Zarité est une petite fille très éveillée qui comprend bien vite où est sa place. Surtout celle qui lui permet de se protéger de la violence ambiante. En grandissant, elle n'échappera pas à son destin, mais elle ne perdra jamais espoir d'acquérir, un jour, sa liberté. Avec elle, le lecteur suit les méandres de l'Histoire. La révolution fait rage en France, des têtes tombent.

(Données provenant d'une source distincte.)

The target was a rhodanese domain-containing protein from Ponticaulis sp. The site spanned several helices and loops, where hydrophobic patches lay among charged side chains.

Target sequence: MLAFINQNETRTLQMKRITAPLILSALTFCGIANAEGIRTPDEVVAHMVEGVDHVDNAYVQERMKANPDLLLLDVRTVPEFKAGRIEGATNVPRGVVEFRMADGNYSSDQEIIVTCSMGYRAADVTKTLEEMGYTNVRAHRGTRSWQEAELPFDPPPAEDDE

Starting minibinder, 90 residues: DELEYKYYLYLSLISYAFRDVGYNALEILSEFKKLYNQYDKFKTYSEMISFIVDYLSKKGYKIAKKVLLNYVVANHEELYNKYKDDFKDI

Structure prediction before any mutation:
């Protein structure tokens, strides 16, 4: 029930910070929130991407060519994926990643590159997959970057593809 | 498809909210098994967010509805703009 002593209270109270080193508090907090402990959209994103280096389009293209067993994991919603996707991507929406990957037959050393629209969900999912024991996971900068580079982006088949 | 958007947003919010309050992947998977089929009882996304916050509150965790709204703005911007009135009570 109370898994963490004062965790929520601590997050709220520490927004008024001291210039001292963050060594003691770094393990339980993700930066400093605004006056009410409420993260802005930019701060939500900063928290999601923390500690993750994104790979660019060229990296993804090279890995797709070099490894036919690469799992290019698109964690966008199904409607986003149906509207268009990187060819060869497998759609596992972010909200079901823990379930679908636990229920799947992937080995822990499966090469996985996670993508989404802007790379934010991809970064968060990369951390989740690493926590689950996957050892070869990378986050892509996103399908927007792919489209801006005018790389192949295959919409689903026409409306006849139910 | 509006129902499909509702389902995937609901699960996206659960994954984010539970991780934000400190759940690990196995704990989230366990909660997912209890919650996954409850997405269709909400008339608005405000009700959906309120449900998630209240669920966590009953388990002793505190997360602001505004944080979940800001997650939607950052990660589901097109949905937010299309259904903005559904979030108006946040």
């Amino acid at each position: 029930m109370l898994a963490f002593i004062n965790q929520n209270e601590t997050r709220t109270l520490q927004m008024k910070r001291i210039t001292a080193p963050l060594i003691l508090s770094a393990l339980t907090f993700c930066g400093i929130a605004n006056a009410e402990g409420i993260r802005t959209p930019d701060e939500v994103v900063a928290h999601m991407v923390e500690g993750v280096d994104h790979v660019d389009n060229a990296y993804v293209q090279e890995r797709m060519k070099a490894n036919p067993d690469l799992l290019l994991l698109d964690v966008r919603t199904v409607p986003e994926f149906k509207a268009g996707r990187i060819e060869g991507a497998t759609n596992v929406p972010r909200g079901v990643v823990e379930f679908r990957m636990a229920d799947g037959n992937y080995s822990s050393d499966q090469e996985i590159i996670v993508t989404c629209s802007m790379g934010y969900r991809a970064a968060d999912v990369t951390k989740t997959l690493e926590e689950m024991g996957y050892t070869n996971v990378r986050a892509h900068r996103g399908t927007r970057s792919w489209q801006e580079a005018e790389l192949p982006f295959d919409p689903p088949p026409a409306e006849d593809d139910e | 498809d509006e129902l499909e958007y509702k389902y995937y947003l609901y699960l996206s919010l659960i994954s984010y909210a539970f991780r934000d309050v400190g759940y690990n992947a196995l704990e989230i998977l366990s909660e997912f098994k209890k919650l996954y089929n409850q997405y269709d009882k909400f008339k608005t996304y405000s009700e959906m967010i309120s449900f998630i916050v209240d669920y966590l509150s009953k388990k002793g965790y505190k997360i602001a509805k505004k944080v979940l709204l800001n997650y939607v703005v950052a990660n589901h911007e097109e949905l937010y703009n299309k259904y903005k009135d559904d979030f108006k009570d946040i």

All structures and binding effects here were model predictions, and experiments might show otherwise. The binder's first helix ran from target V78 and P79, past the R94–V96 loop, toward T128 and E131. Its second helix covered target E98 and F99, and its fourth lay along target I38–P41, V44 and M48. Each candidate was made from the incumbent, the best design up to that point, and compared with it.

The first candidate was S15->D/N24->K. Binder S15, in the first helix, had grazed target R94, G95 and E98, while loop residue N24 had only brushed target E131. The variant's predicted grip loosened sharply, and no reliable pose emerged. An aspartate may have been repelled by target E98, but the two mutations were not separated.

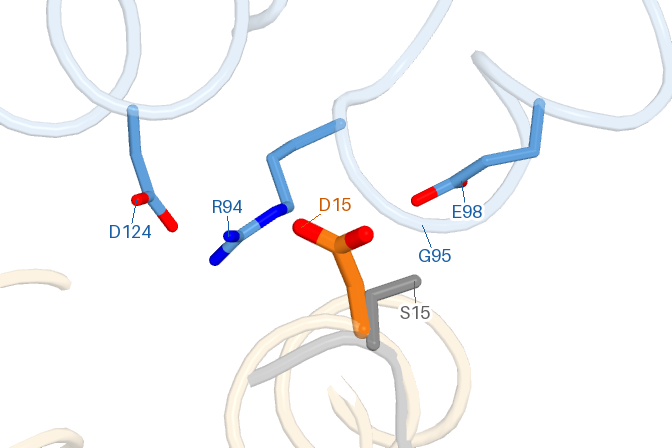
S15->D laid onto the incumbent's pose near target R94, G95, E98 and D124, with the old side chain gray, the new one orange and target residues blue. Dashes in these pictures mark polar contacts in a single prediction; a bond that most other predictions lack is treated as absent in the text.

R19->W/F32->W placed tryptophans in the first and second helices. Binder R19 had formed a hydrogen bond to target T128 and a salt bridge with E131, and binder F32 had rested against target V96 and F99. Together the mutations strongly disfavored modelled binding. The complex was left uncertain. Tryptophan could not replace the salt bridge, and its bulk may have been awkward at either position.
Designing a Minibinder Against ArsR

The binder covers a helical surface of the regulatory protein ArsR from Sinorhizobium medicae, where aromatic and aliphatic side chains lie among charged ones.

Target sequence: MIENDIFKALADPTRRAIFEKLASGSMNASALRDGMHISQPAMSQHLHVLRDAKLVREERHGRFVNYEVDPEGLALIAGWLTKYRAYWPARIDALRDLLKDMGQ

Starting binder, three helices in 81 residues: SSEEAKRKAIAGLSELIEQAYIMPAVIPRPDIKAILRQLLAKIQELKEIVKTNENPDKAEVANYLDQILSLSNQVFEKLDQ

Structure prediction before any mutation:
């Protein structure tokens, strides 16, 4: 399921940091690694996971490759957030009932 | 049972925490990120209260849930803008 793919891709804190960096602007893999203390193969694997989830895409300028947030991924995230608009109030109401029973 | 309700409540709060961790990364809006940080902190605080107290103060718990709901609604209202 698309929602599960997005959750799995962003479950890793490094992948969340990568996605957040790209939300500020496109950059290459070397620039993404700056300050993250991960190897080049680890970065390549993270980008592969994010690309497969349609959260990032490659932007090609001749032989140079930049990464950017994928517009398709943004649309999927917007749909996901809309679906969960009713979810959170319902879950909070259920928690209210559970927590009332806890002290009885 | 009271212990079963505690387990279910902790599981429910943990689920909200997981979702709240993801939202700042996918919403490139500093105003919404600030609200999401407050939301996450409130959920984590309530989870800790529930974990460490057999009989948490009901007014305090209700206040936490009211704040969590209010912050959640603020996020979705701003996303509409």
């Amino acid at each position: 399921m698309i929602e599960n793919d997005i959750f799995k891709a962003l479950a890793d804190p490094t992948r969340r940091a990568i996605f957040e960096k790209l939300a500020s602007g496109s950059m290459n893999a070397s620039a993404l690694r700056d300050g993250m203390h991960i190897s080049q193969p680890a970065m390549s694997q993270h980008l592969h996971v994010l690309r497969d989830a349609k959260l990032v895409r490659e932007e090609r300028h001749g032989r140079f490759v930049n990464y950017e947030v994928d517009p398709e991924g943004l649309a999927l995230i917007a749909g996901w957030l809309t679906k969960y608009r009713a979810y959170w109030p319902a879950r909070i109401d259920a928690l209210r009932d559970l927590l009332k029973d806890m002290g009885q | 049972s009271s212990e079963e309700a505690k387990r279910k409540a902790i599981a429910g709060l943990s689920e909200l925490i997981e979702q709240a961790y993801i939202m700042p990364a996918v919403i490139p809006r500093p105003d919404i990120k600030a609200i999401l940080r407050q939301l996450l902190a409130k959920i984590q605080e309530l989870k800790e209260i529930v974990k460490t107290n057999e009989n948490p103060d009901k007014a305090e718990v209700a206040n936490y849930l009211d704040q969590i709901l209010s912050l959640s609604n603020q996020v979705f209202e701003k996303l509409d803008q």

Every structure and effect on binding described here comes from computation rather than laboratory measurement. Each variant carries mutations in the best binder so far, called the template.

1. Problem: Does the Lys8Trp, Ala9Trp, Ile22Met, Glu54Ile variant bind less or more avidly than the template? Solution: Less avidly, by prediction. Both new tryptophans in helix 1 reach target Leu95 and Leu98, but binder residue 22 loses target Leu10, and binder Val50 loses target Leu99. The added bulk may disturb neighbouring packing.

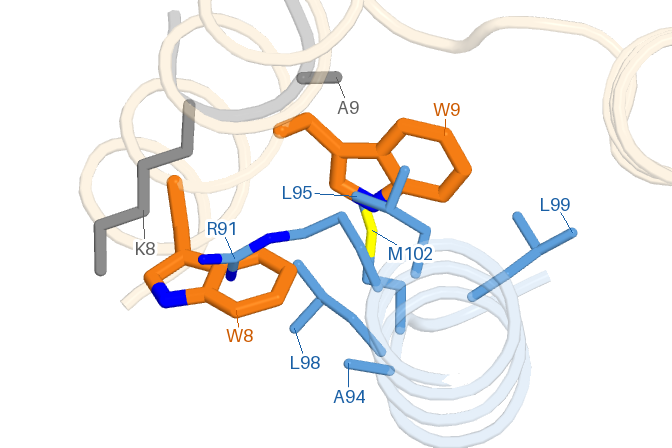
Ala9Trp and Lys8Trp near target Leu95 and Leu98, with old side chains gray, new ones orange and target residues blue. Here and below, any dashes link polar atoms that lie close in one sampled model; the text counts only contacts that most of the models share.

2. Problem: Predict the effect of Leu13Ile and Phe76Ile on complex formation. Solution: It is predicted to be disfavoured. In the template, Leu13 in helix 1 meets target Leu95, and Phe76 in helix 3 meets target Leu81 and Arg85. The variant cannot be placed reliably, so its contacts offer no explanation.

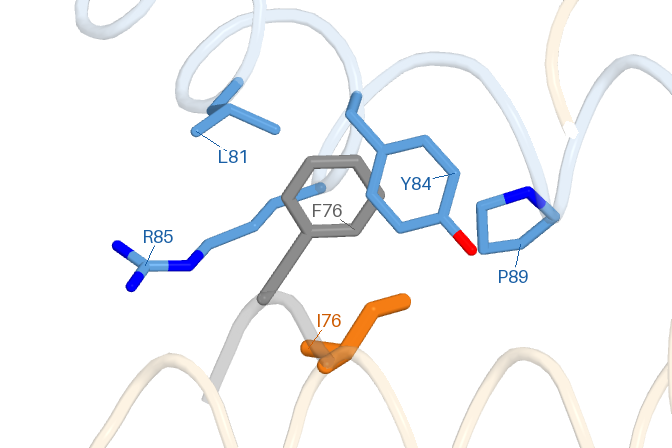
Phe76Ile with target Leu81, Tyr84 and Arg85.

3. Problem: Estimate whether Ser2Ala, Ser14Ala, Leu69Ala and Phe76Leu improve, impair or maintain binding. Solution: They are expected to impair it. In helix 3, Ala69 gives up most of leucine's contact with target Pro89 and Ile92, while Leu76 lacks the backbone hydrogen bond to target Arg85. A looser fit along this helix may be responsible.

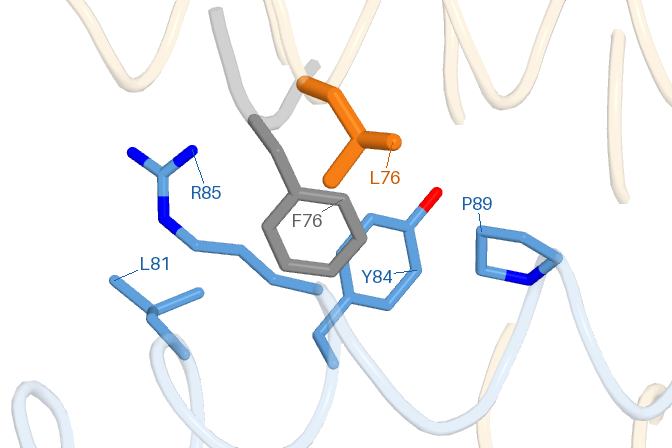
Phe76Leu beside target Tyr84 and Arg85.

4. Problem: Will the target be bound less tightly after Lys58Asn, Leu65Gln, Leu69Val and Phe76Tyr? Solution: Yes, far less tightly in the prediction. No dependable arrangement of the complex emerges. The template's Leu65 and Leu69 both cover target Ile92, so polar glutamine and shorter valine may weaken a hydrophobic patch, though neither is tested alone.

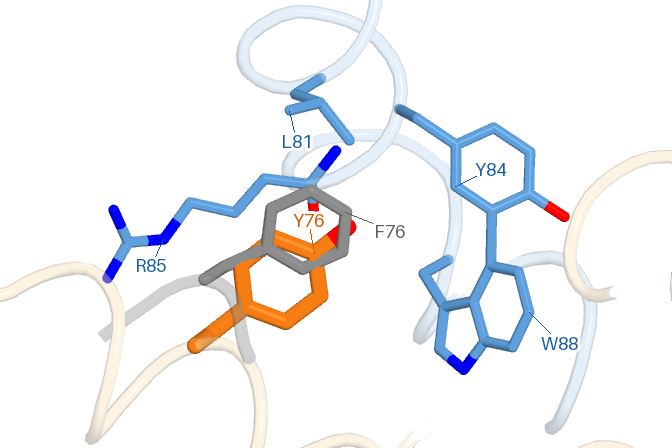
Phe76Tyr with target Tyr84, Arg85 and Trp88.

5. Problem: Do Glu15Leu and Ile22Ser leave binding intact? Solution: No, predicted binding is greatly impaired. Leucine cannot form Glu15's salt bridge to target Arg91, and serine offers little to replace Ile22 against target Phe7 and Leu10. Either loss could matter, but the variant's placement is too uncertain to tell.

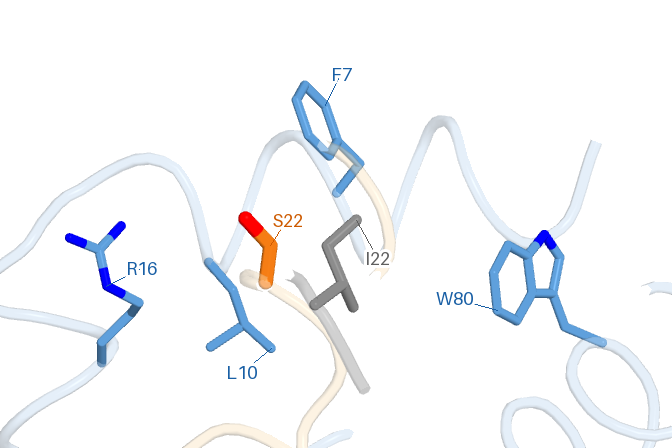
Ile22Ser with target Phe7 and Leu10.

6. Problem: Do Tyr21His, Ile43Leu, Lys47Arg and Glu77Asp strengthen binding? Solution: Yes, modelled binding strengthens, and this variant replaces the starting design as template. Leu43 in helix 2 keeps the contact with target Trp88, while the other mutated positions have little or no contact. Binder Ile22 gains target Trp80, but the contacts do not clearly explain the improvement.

L'instabilité politique, illustrée par la succession des pouvoirs, la république, puis l'Empire et à nouveau la Monarchie, sème la désorganisation du système établi à des milliers de kilomètres du siège de l'Exécutif chancelant, où le statut d'Homme Libre est souvent une utopie.
Isabel Allende possède des dons incontestables de conteuse en soufflant un tourbillon d'énergie sur le lecteur qui se laisse emporter sans résistance dans cette agitation, échappant habilement au schéma simpliste manichéen, les bons contre les méchants. En effet, ce bouillonnement de vie est constitué d'un enchevêtrement de destins particuliers dans une société régie par des Blancs à l'esprit étriqué, cramponnés à leurs privilèges.
L'autrice ne laisse rien au hasard. À l'aide une documentation solide, elle a construit un roman très agréable à lire, fluide et instructif sur un sujet rarement abordé, les colonies au devenir incertain. Une pointe d'exotisme ajoute au dépaysement grâce à la présence évanescente de rituels vaudou. Les personnages sont tous remarquablement brossés avec soin, sympathiques ou méprisables, forts comme Zarité ou pleutres comme Toulouse. Difficile de rester insensible à leurs personnalités, sombres ou lumineuses, souvent un mélange des deux. Une lecture enrichissante qu'il serait dommage de dédaigner.